TO DO:
In the records below, find the line with "With Y100K, step", then retype it and every following line exactly, stopping after the line with "Step 6 pairs". Leave the pictures out.
====
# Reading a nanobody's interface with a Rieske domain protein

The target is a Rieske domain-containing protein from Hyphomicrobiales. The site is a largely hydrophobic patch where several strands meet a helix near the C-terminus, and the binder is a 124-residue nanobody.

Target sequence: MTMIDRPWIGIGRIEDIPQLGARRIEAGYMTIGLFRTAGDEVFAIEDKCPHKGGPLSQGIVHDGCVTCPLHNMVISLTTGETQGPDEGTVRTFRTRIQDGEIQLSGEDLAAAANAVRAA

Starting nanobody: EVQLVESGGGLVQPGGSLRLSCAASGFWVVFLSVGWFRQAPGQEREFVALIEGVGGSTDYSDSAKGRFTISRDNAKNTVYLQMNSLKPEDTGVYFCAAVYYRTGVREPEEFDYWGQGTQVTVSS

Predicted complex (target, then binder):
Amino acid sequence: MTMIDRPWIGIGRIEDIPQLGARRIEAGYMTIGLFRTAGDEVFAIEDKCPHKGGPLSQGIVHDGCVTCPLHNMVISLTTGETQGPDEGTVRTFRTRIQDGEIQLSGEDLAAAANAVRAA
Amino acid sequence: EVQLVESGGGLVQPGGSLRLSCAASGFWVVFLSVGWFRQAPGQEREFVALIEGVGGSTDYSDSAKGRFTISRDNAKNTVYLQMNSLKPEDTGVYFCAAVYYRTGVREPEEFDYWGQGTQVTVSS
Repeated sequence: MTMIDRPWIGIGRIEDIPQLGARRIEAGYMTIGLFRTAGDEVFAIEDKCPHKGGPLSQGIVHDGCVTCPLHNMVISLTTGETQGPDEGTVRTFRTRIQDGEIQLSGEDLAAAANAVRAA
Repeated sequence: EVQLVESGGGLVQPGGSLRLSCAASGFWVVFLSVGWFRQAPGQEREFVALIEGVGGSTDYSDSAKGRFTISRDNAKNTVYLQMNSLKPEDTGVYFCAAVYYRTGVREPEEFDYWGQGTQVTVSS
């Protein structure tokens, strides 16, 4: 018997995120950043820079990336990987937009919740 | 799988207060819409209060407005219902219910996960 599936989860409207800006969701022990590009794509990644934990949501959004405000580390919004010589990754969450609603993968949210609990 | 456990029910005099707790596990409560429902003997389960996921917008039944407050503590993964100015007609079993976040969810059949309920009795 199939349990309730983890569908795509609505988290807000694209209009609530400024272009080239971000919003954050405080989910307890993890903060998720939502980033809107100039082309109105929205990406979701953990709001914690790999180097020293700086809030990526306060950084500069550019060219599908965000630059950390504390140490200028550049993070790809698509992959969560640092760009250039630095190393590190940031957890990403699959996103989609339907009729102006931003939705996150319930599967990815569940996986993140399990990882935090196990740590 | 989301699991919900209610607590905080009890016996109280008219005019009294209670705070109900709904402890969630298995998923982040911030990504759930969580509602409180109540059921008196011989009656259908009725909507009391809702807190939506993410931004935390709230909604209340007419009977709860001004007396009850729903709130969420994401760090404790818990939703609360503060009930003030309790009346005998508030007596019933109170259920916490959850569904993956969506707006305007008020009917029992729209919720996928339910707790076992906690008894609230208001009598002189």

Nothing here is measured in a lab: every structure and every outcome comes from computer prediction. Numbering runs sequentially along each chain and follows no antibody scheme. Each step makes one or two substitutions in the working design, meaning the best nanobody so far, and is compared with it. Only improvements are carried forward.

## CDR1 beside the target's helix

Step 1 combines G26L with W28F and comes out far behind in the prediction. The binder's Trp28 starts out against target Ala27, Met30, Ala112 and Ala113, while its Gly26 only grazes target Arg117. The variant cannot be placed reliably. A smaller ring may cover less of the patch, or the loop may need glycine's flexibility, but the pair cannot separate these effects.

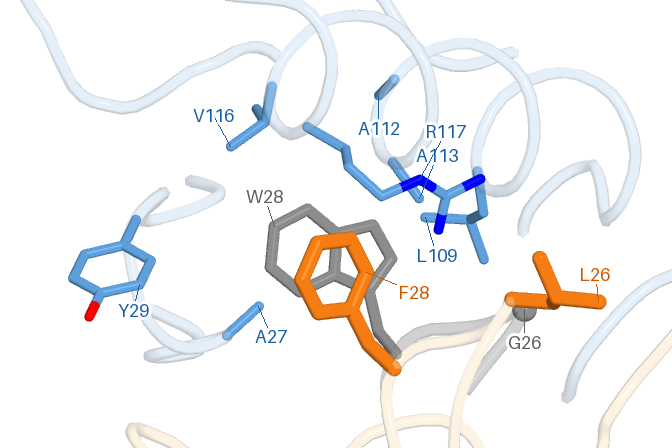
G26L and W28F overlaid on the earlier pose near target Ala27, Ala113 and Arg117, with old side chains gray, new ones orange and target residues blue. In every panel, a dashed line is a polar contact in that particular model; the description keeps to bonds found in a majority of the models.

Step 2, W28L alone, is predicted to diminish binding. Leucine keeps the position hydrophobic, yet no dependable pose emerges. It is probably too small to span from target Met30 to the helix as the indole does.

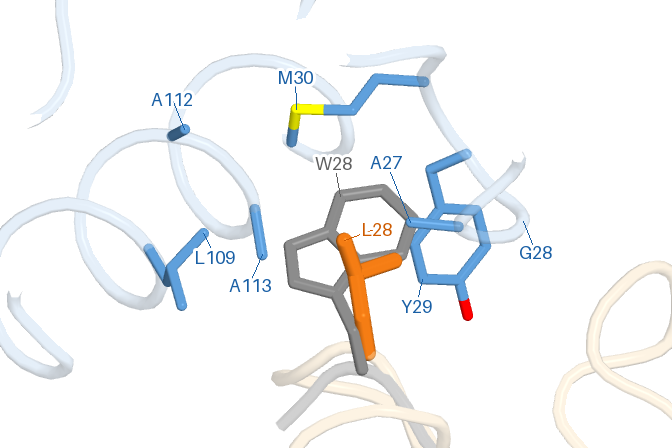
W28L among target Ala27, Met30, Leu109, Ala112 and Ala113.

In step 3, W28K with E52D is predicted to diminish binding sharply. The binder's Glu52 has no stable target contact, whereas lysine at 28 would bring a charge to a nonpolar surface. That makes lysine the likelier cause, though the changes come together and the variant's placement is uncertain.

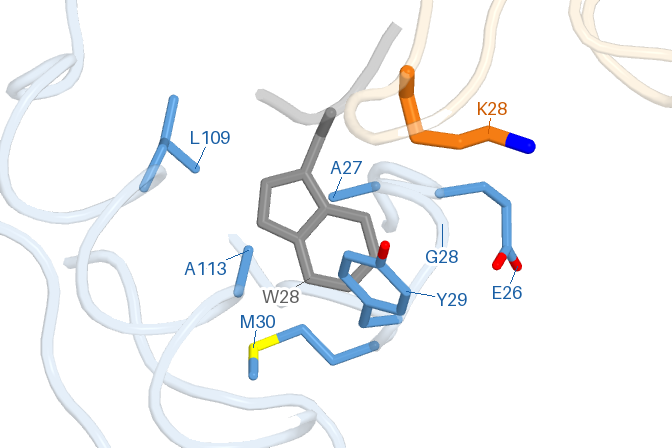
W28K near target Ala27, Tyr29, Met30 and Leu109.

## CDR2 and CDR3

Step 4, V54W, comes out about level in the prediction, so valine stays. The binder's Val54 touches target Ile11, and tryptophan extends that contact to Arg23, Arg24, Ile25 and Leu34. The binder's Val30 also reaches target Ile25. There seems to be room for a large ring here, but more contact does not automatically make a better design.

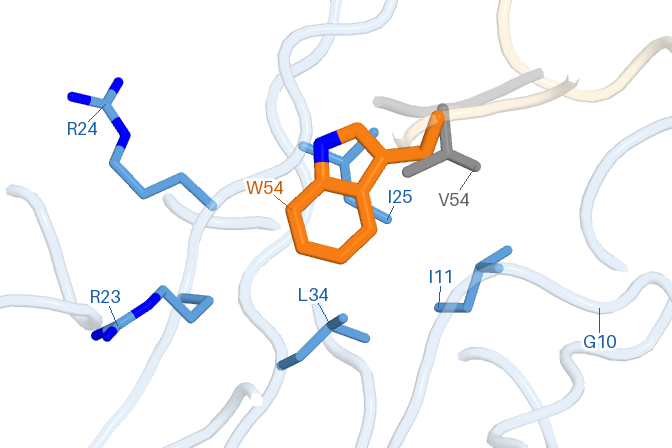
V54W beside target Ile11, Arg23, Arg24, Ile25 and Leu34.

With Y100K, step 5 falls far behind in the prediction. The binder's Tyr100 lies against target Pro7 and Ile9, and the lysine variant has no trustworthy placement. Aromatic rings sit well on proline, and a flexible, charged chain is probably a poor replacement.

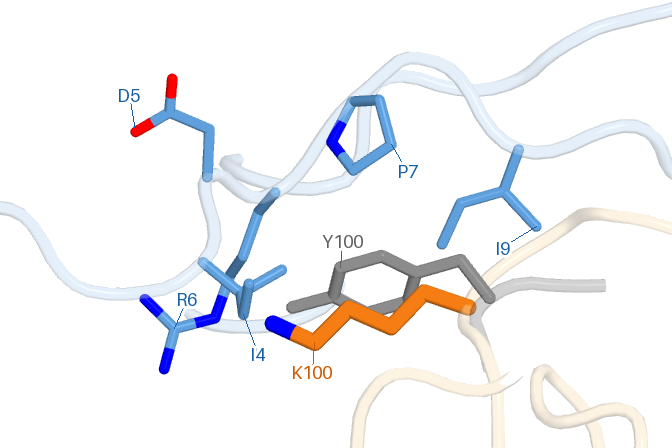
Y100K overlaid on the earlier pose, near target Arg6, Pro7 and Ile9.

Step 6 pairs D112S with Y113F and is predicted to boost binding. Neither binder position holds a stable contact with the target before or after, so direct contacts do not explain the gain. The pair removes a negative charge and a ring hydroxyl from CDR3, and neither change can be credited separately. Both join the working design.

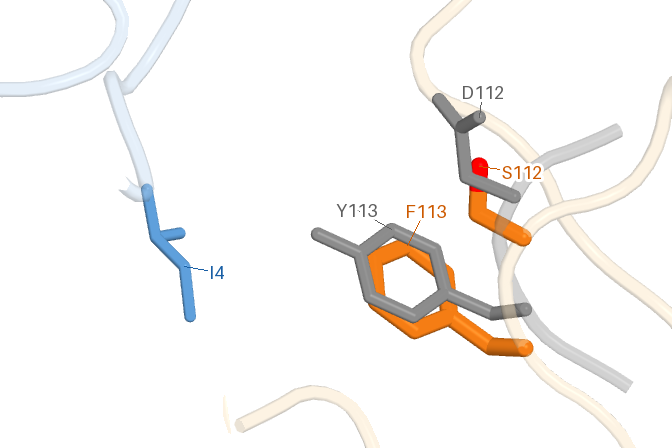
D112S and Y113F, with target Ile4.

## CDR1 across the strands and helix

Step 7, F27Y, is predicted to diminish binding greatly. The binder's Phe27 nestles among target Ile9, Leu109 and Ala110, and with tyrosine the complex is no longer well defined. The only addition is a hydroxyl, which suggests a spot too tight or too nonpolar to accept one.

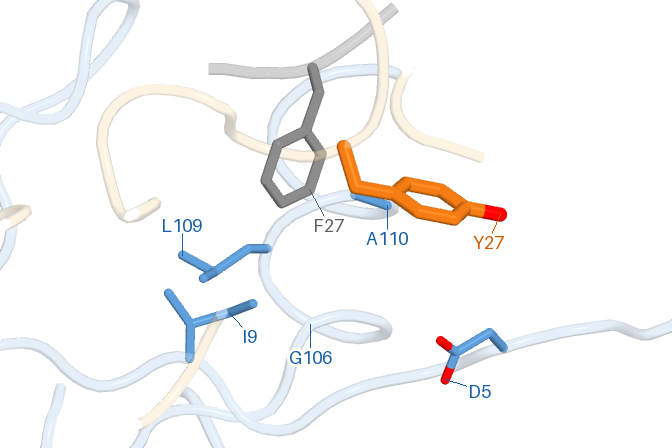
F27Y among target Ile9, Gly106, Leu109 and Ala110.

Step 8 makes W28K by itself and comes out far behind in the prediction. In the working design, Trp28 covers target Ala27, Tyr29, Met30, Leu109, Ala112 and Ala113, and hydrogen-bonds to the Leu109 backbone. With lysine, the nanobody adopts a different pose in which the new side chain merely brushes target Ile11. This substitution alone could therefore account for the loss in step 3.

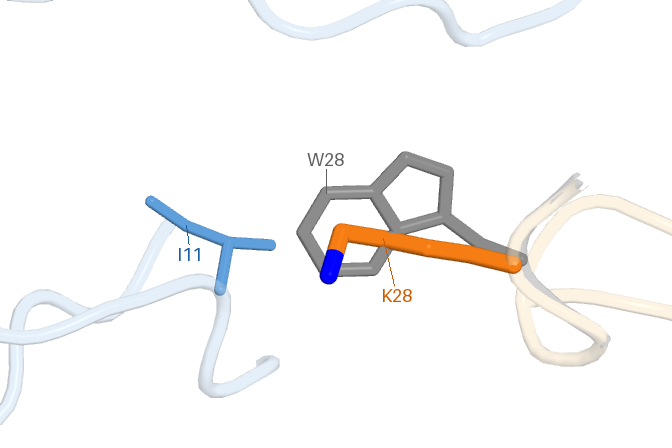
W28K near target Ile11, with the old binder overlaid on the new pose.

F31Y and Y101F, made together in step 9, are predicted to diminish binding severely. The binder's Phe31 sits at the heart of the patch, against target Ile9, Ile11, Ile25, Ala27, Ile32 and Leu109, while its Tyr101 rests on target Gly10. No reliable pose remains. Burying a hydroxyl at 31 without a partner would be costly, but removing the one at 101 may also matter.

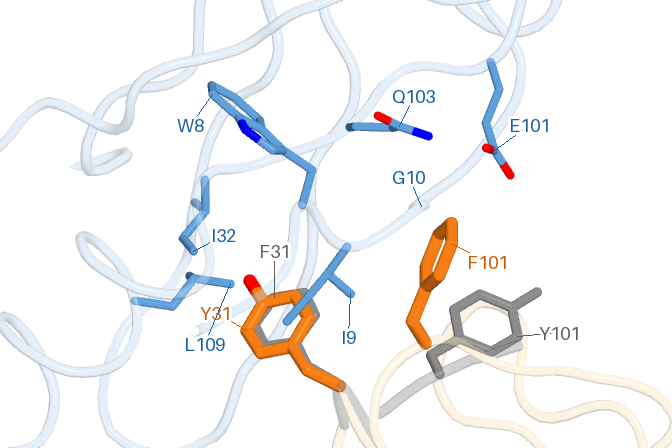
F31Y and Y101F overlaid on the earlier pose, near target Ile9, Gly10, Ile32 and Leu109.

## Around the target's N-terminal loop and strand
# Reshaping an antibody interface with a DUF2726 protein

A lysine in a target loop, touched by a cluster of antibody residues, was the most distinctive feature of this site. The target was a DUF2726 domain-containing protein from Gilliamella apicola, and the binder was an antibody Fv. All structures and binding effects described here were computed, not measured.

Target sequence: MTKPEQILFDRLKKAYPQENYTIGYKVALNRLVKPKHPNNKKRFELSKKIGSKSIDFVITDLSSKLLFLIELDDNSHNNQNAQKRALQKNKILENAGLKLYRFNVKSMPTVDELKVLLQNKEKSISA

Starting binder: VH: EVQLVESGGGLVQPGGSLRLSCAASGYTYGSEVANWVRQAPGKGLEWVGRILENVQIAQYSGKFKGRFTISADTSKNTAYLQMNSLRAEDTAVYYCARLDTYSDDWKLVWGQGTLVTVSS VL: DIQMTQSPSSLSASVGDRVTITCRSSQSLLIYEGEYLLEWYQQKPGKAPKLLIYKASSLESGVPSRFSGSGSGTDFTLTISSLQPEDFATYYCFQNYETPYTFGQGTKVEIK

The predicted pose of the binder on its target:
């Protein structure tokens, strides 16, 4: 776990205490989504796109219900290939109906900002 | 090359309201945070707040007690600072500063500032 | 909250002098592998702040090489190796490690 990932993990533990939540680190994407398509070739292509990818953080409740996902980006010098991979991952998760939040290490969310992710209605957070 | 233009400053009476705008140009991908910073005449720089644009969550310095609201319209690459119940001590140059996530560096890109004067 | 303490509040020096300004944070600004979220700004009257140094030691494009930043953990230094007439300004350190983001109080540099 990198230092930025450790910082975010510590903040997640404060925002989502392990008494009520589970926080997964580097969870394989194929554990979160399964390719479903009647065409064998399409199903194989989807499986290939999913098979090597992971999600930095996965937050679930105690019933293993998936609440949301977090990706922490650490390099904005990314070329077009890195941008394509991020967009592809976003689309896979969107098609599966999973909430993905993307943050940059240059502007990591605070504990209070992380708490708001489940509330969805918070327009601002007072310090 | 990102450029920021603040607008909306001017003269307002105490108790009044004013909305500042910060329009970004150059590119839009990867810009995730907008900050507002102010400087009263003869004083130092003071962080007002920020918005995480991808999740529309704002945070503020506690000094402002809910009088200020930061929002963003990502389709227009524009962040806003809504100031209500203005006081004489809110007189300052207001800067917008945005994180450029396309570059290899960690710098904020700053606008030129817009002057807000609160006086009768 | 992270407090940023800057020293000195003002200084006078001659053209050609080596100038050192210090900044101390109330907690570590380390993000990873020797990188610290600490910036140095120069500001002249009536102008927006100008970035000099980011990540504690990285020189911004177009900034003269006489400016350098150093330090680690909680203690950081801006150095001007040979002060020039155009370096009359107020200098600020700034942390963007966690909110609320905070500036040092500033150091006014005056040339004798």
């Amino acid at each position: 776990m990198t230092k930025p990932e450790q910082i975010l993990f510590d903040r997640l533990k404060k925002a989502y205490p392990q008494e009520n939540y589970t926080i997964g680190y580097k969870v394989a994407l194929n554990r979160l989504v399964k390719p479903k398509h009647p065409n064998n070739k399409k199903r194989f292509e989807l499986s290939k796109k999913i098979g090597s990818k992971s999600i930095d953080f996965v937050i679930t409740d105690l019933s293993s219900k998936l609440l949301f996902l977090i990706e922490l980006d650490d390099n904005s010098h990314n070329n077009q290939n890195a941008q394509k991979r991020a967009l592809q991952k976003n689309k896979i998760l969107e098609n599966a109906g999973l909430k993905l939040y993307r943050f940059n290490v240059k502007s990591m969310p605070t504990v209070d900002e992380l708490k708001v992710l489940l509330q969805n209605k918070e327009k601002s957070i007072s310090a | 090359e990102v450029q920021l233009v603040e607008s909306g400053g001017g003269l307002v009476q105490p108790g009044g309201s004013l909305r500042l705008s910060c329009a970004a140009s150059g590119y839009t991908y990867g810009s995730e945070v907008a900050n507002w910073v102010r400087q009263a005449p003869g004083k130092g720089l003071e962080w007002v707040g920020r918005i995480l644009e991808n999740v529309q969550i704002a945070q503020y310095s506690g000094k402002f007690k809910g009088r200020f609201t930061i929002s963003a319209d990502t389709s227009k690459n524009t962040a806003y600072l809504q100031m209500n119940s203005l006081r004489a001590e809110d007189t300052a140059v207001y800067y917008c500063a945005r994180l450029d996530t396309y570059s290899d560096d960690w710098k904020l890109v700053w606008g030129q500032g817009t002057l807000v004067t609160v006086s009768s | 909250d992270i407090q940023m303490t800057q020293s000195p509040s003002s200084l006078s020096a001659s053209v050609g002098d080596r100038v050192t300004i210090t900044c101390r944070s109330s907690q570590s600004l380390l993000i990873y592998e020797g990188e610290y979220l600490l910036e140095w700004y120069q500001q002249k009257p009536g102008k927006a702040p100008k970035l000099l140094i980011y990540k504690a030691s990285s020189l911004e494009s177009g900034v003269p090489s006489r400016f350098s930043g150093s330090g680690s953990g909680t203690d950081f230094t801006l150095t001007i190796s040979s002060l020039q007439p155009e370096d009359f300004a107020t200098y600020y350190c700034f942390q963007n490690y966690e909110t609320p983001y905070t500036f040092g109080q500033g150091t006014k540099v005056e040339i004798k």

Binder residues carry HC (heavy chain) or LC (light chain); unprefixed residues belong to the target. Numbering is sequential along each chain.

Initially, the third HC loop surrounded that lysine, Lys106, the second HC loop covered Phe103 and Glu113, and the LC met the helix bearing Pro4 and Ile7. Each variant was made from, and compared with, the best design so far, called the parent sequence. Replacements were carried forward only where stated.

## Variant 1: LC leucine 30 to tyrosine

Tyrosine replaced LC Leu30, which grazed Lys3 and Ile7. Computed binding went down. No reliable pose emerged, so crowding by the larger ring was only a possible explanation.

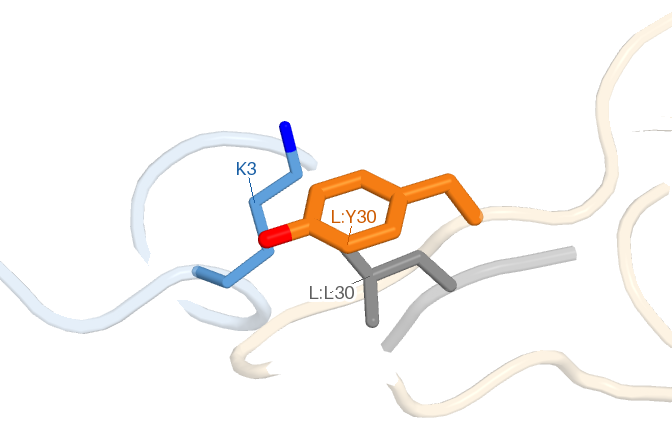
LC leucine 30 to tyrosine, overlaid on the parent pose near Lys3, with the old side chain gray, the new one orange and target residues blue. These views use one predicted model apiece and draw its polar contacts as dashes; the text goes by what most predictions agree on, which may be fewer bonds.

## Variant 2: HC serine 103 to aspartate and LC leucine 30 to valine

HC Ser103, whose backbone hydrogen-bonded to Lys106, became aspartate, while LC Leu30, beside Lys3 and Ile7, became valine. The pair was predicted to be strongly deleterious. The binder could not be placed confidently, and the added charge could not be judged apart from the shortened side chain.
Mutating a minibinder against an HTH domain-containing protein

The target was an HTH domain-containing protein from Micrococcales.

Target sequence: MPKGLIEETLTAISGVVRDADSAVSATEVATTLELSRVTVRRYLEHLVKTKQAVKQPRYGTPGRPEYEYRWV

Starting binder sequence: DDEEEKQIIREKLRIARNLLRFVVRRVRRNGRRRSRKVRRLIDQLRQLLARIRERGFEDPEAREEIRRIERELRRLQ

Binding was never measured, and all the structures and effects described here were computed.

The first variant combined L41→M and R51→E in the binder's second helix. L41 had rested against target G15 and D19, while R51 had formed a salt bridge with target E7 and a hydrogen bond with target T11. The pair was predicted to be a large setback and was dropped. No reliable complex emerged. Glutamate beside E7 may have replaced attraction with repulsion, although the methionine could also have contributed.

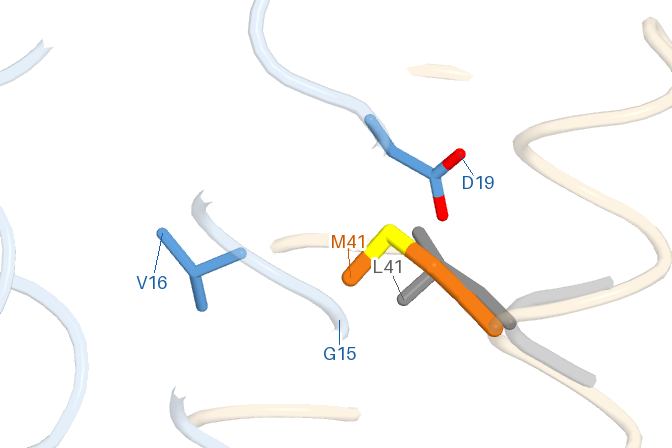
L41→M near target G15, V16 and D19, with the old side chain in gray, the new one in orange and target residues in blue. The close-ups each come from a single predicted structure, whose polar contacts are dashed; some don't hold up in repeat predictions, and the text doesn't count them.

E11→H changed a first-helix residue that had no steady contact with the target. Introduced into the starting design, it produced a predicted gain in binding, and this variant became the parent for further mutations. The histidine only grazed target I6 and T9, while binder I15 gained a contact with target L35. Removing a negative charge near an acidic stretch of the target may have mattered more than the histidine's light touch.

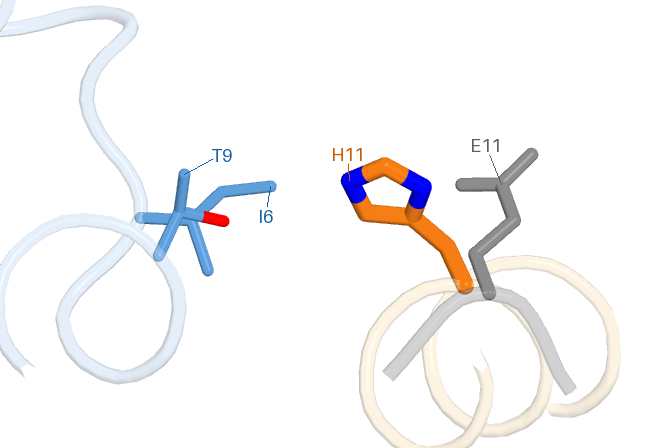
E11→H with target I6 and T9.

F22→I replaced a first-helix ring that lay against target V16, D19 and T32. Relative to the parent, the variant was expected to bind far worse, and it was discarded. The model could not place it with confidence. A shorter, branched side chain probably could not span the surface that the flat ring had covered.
====
SOLUTION:
With Y100K, step 5 falls far behind in the prediction. The binder's Tyr100 lies against target Pro7 and Ile9, and the lysine variant has no trustworthy placement. Aromatic rings sit well on proline, and a flexible, charged chain is probably a poor replacement.

Y100K overlaid on the earlier pose, near target Arg6, Pro7 and Ile9.

Step 6 pairs D112S with Y113F and is predicted to boost binding. Neither binder position holds a stable contact with the target before or after, so direct contacts do not explain the gain. The pair removes a negative charge and a ring hydroxyl from CDR3, and neither change can be credited separately. Both join the working design.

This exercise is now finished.